**WHAT YOU SHOULD DO**:
In the records below, the line with "Starting nanobody, numbered" opens the range and the line with "Predicted starting complex, target" closes it; print that range exactly and nothing else.

---- DATA SHOWN

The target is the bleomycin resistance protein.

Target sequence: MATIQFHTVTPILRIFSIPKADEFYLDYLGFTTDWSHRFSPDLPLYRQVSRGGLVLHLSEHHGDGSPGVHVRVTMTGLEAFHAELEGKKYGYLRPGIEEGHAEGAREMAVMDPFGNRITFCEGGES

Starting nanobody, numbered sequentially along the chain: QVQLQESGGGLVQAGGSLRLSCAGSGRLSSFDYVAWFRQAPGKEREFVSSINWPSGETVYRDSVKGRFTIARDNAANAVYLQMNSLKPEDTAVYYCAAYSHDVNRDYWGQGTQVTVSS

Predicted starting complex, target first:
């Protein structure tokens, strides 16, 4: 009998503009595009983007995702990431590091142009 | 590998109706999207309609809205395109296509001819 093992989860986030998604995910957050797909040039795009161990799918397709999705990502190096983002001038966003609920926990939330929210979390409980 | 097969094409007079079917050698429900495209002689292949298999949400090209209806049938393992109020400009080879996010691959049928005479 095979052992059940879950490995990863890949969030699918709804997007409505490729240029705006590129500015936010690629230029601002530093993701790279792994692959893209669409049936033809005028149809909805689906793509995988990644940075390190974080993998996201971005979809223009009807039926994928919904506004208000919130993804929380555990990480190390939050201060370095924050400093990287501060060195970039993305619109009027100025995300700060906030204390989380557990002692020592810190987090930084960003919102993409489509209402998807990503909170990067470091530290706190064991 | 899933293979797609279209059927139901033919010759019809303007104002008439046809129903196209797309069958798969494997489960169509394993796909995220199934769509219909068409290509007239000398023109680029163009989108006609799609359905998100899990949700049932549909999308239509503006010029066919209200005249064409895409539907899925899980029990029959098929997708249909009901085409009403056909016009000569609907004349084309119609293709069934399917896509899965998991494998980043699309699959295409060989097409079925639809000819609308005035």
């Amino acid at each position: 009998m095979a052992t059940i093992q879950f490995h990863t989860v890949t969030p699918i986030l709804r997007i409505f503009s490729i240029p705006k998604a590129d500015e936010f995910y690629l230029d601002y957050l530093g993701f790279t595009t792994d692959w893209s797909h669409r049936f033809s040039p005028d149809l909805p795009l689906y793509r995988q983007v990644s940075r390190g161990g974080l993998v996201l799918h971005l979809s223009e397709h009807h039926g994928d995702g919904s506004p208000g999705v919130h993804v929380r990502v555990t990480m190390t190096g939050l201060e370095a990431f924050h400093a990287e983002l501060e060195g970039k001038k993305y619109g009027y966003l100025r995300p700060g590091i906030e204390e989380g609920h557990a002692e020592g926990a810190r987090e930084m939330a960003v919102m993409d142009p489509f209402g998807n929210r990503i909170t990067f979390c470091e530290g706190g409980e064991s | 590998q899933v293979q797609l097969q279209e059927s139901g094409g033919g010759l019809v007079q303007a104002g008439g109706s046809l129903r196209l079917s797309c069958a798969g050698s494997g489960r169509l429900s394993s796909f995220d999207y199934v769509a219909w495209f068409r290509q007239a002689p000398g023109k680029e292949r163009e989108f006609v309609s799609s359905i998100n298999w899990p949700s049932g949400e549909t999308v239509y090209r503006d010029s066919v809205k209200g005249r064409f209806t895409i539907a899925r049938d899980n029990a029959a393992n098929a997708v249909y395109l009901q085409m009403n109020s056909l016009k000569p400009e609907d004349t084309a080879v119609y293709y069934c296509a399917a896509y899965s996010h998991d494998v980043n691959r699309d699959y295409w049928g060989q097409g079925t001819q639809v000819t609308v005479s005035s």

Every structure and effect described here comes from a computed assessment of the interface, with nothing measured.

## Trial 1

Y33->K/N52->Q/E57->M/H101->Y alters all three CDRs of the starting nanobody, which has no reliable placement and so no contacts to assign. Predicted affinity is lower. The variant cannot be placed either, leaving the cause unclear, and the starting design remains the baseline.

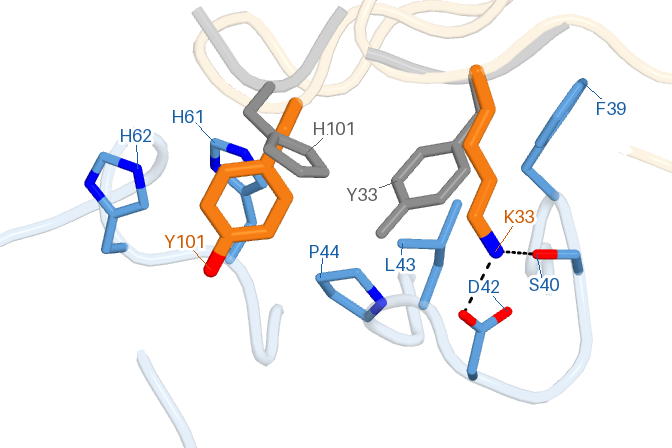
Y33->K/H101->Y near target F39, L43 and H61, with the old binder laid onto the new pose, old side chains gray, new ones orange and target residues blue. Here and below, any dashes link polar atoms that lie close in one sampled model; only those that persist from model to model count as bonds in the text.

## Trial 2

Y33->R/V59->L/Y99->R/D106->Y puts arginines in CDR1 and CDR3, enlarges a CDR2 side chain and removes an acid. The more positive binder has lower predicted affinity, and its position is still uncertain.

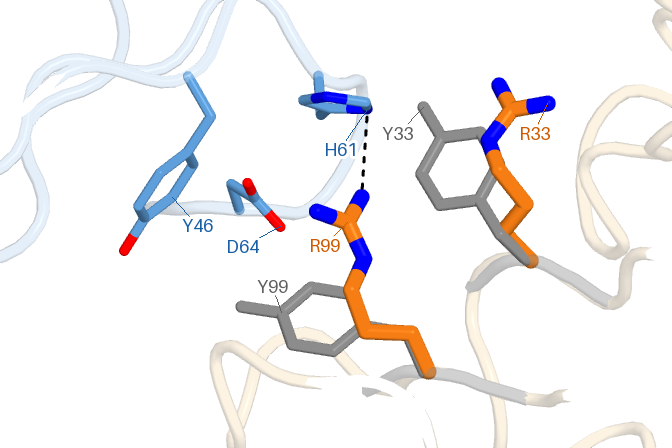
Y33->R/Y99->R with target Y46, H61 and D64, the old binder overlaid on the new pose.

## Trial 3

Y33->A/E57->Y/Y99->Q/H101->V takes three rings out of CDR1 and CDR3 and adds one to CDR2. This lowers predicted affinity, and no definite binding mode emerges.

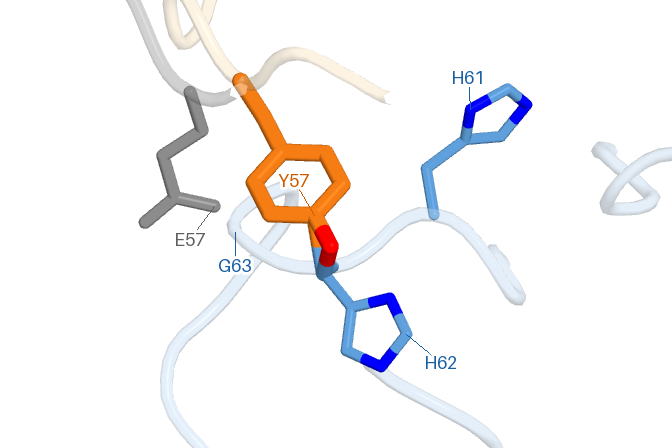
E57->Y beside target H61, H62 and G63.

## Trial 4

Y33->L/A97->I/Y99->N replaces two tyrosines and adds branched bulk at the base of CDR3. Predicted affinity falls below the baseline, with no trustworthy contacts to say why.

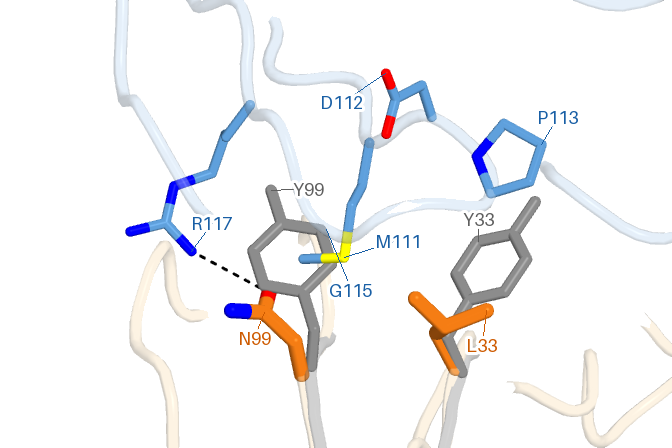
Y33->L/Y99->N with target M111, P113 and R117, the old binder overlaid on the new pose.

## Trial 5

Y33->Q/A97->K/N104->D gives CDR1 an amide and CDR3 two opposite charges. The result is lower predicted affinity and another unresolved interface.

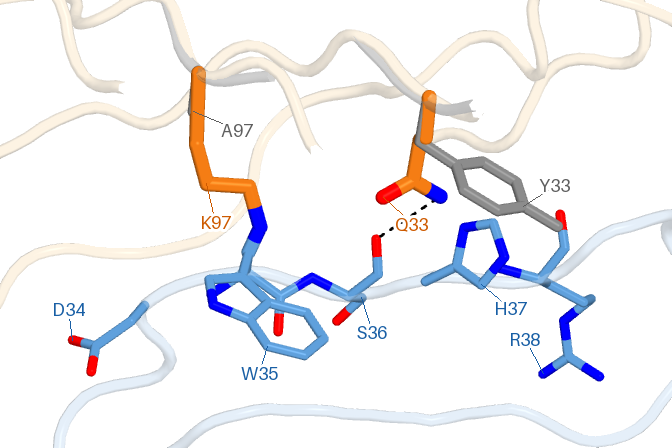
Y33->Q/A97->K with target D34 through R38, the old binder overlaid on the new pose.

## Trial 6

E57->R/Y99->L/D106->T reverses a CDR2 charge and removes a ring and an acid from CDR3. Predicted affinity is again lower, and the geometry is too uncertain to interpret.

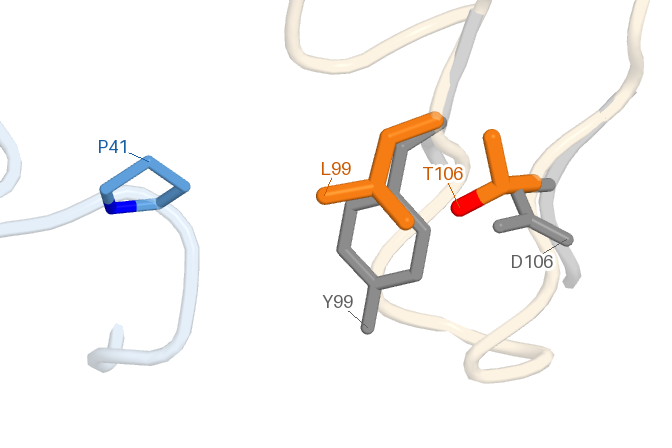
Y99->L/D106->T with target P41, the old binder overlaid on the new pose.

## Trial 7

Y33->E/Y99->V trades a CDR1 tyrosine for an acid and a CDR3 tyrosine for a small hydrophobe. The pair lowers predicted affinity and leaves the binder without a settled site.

--------

**EXPECTED OUTPUT**:
Starting nanobody, numbered sequentially along the chain: QVQLQESGGGLVQAGGSLRLSCAGSGRLSSFDYVAWFRQAPGKEREFVSSINWPSGETVYRDSVKGRFTIARDNAANAVYLQMNSLKPEDTAVYYCAAYSHDVNRDYWGQGTQVTVSS

Predicted starting complex, target first:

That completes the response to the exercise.